With regards to construction materials, adoption of sustainable selection criteria would imply the following: Matter and energy consumption should be minimized Minimum level of human satisfaction should be maintained. There should be minimum negative environmental effects. Any effort to minimize the consumption of matter and energy has to target minimizing entropy gain and intergenerational of equity objectives. It has to be kept in mind that the process of consumption increases the entropy of materials and energy making them unsuaitable for use in the future (Roberts, 1994; Rees, 1990).
The basic tenet of sustainability and sustainable material selection would therefore be maximizing utilization and minimizing consumption of matter and energy. In laymen’s language this translates into ‘doing more with less’. Doing more with less however has to be balanced with maximizing human satisfaction with the less of matter and energy that is being consumed in the process. Unless the satisfaction of people is achieved, sustainability would run into a dead end. People and users will not accept changes necessary to make the world a better place to live in unless they are satisfied by the results of those measures.
Ensuring the satisfaction of people therefore becomes an integral part of sustainability. A part that is closely connected with economics as, in our economy-driven society, people are satisfied only when there is assurance that their economic interests will not only be safeguarded but also enhanced appreciably. Minimization of costs, maximization of comfort and safety and edification of the human spirit should be the ideal objectives in the process of selection of construction materials (Day, 1990).
It all boils down to the sustainability of the human race which in turn makes it essential to ensure the sustainability and preservation of the ecosystem. The sustainability of the ecosystem is ensured when emphasis is put on maintaining biodiversity, species habitat is left undisturbed and environmental deterioration and pollution are brought under control.

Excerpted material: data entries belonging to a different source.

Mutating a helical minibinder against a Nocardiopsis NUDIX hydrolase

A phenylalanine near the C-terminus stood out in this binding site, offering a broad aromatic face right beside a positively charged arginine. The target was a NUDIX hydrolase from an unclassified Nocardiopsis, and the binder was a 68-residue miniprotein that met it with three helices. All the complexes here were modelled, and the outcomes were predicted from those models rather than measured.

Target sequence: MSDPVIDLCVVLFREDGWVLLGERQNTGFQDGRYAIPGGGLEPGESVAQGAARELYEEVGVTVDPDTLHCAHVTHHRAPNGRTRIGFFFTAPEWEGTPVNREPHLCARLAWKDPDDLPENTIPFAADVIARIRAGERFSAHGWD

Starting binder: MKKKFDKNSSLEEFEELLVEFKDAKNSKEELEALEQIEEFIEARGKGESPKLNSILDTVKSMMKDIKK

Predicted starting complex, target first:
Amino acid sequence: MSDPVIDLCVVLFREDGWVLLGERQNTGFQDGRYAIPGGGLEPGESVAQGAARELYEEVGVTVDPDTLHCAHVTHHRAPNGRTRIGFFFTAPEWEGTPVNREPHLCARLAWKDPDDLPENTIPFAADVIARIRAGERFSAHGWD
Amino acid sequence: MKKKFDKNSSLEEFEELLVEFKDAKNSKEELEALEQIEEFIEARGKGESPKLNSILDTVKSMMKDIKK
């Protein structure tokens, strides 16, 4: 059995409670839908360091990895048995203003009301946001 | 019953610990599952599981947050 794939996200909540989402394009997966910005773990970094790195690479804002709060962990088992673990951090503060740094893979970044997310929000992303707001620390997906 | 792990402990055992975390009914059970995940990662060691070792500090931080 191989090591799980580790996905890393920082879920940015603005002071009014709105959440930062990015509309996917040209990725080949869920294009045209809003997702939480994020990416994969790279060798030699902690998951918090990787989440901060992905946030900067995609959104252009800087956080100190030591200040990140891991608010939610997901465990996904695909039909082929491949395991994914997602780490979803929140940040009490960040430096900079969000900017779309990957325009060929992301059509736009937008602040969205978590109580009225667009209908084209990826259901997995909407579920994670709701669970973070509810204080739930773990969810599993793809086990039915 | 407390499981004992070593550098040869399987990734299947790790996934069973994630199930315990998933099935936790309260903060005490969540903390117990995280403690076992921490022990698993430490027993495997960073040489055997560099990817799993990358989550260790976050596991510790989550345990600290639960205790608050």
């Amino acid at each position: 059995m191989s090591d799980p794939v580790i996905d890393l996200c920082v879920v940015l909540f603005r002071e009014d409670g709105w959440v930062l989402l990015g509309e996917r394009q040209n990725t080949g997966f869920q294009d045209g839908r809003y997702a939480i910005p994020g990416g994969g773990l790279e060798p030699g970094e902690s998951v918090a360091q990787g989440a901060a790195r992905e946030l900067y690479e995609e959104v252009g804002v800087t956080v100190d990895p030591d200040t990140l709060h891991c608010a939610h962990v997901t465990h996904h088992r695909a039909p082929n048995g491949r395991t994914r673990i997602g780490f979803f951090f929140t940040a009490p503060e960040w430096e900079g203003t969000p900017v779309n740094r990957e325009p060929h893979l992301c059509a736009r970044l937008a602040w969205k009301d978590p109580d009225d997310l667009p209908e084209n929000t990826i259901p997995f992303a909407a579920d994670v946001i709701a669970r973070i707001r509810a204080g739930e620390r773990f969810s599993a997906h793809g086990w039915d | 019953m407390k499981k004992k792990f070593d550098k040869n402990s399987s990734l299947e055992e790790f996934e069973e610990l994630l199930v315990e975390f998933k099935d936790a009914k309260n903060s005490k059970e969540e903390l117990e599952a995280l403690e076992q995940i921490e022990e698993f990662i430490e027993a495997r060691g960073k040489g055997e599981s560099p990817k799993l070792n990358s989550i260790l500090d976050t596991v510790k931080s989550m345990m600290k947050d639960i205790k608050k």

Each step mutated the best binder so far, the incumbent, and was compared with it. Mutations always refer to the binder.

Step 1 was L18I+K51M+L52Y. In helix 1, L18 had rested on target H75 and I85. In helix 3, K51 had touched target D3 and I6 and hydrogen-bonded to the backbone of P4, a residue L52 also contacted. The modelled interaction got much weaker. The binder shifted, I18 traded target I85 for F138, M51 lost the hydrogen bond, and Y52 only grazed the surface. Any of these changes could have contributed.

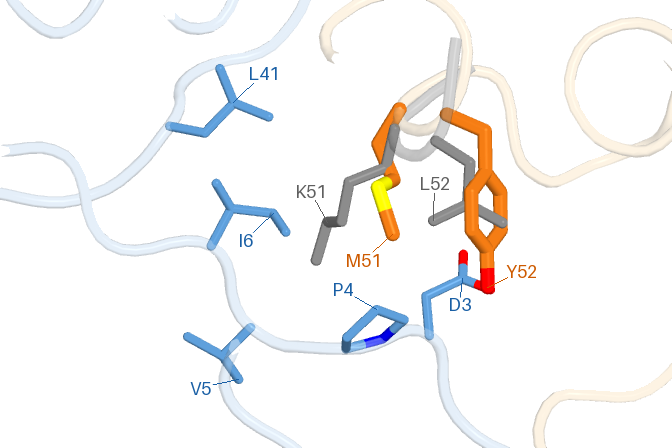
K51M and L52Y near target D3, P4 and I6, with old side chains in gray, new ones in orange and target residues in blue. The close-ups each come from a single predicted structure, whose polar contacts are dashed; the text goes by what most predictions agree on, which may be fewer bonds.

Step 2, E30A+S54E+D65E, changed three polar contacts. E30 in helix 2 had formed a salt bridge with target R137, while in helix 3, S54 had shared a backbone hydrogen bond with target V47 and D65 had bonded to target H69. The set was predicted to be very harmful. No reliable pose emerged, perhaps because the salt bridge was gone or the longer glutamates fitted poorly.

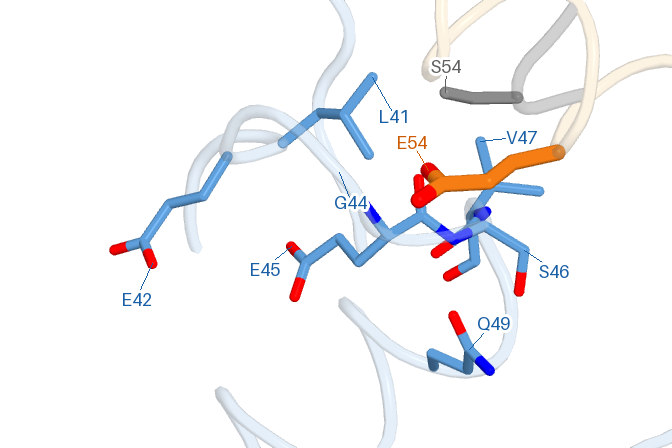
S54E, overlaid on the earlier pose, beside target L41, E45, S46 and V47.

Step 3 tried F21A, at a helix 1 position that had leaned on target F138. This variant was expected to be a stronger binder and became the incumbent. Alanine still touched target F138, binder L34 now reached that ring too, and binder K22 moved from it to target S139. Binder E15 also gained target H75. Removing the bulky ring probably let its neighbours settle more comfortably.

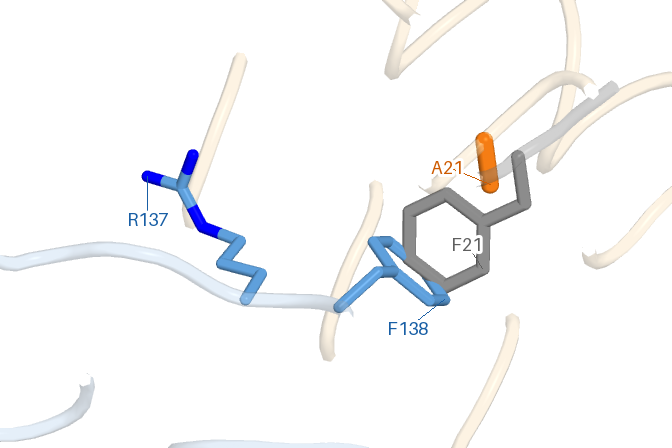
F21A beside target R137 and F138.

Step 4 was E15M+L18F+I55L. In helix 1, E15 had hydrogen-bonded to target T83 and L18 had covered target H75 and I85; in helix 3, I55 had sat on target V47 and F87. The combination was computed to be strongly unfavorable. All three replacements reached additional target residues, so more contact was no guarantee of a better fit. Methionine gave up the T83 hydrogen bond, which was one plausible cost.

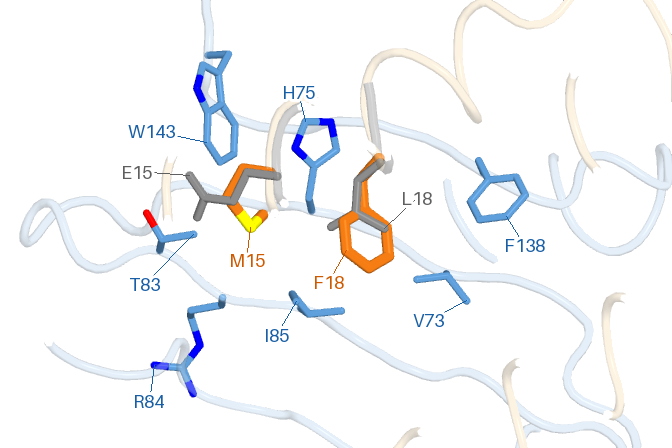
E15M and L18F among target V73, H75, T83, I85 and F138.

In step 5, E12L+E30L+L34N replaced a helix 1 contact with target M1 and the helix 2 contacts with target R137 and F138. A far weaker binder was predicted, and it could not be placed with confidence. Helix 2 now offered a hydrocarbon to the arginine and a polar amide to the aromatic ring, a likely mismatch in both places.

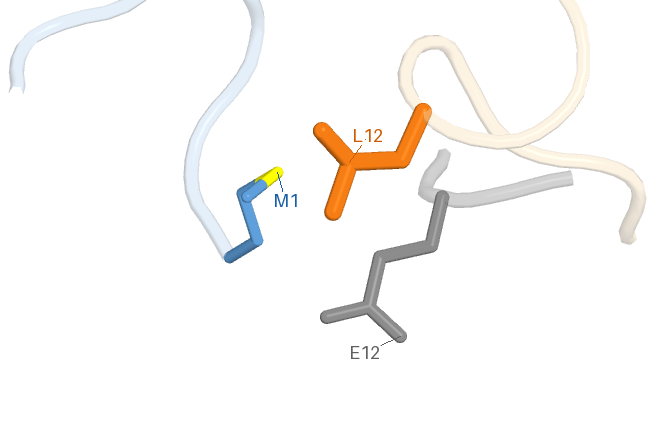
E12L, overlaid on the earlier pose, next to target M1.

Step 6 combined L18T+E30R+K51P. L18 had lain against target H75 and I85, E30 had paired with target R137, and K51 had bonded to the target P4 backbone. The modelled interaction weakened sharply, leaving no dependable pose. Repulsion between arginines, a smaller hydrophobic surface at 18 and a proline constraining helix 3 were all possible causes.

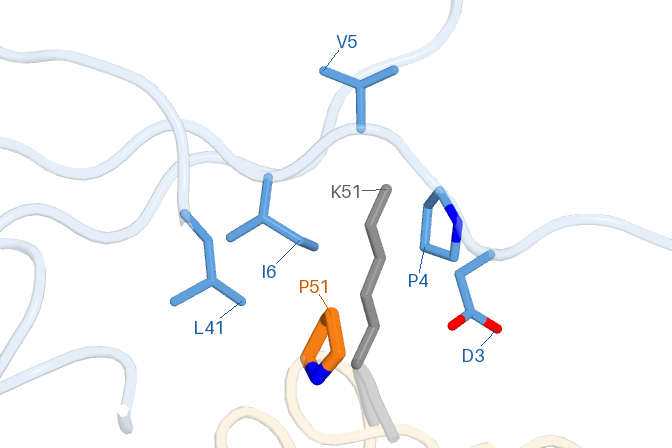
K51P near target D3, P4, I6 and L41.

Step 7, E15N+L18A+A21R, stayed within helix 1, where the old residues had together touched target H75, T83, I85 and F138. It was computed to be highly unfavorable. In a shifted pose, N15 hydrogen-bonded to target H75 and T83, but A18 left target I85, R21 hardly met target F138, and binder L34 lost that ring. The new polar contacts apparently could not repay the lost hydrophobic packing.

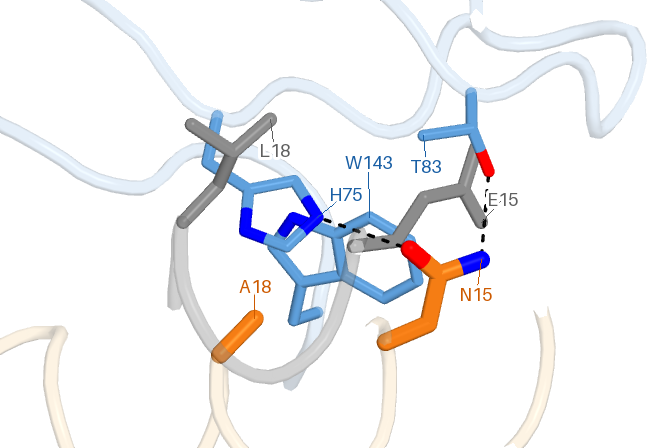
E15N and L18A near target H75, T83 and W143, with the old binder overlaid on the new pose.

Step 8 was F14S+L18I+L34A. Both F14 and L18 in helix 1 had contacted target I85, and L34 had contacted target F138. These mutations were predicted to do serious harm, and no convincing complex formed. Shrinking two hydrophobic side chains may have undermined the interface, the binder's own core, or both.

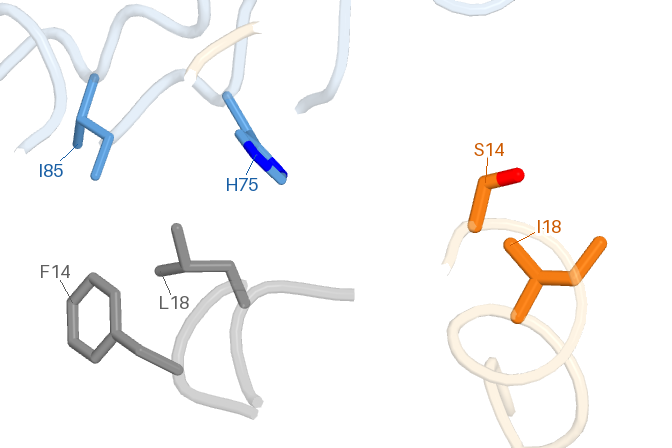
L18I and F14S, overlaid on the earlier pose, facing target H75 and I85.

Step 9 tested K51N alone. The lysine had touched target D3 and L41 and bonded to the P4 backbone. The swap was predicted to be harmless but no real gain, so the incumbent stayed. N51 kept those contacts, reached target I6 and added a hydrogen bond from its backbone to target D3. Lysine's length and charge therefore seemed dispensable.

The design objective of any DSS for selection of construction materials on the basis of sustainability will thus have to make these three global presumptions – less consumption of energy and matter, high human satisfaction and minimal negative effect on the environment.
A set of metrics of sustainability based on the definition of sustainability has to be developed for the construction materials. The metrics would then have to be adapted into an approach for comparing alternative materials to help in the selection process. Classification of Sustainability Attributes The next step in designing a Decision Support System for sustainable selection of construction materials would be take the attributes of sustainability and develop a system or taxonomy for classifying them into the categories of technology, ecology, economics and ethics.
Since technology is utilized to build construction facilities, it is imperative that sustainable technologies are applied. Carpenter (1994) defines sustainable technologies as technologies that do not harm the environment in any way and are based on the concept of renewing, reusing and recycling materials. Materials have to contribute to sustainability by building up suitable technologies. For a specific use, the measure of a material’s adaptability to sustainable technology is obtained by the extent to which the material is able to meet the required technical performance.
Span, reliability, ability to recycle and resistance to decay and damage are other technology-related indicators. Ecological sustainability can be achieved through material selection if the objective of material selection is to minimize environmental damage and degradation over the entire lifecycle of the material right from the stage in which the raw material is extracted to the final stage of either disposing the material or adopting it for reuse through the process of recycling.
Of particular importance in the consideration of sustainability is the way the material will affect the ecology. The domain of all human activities comprises the natural ecological systems which provide all the raw materials to meet the varied requirements of human beings (Norton 1994). Thus, integrity of the systems has to be maintained in order to ensure the continues availability of raw materials in the form of ecological resources. The search of feasible alternatives for limited natural resources leads us to the realm of economic sustainability.
Alternative resources that can be developed at minimal cost to the society have to be maintained and identified by the Decision Support System. The total life cycle cost of a project depends on the life cycle costs of the constituent construction materials. Selection of construction materials based on the lowest life cycle cost ultimately brings down the life cycle cost of the entire construction project. Manufacturing, transportation, assembly, maintenance and disposal or recycling costs determine the lifecycle cost of a construction material.
These lifecycle costs in turn determine the economic sustainability of a construction material. The moot point of sustainability is adopting a futuristic view. The concern is not only with meeting the needs of the present generation but at the same time ensuring that resource utilization is done in such a way that it is possible to retain, invest and convert them in such a way that there is no scarcity to meet the requirements of the future generations (Daly & Cobb 1994). This is the principle behind the ethics of sustainability.
The attributes of ethical sustainability are the extent of depletion of natural resources that utilization of the material could represent, extent to use the material can be reused and to which nonrenewable resources the material can be used as a substitute (Norton, 1994). The Decision Support System therefore has to base its classification of sustainability attributes on the taxonomy of technology utilized, maintenance of ecological balance, economic feasibility and ethical concerns for the future of human kind. The vast scope and complexity of such a DSS can be appreciated when we take all these factors into consideration.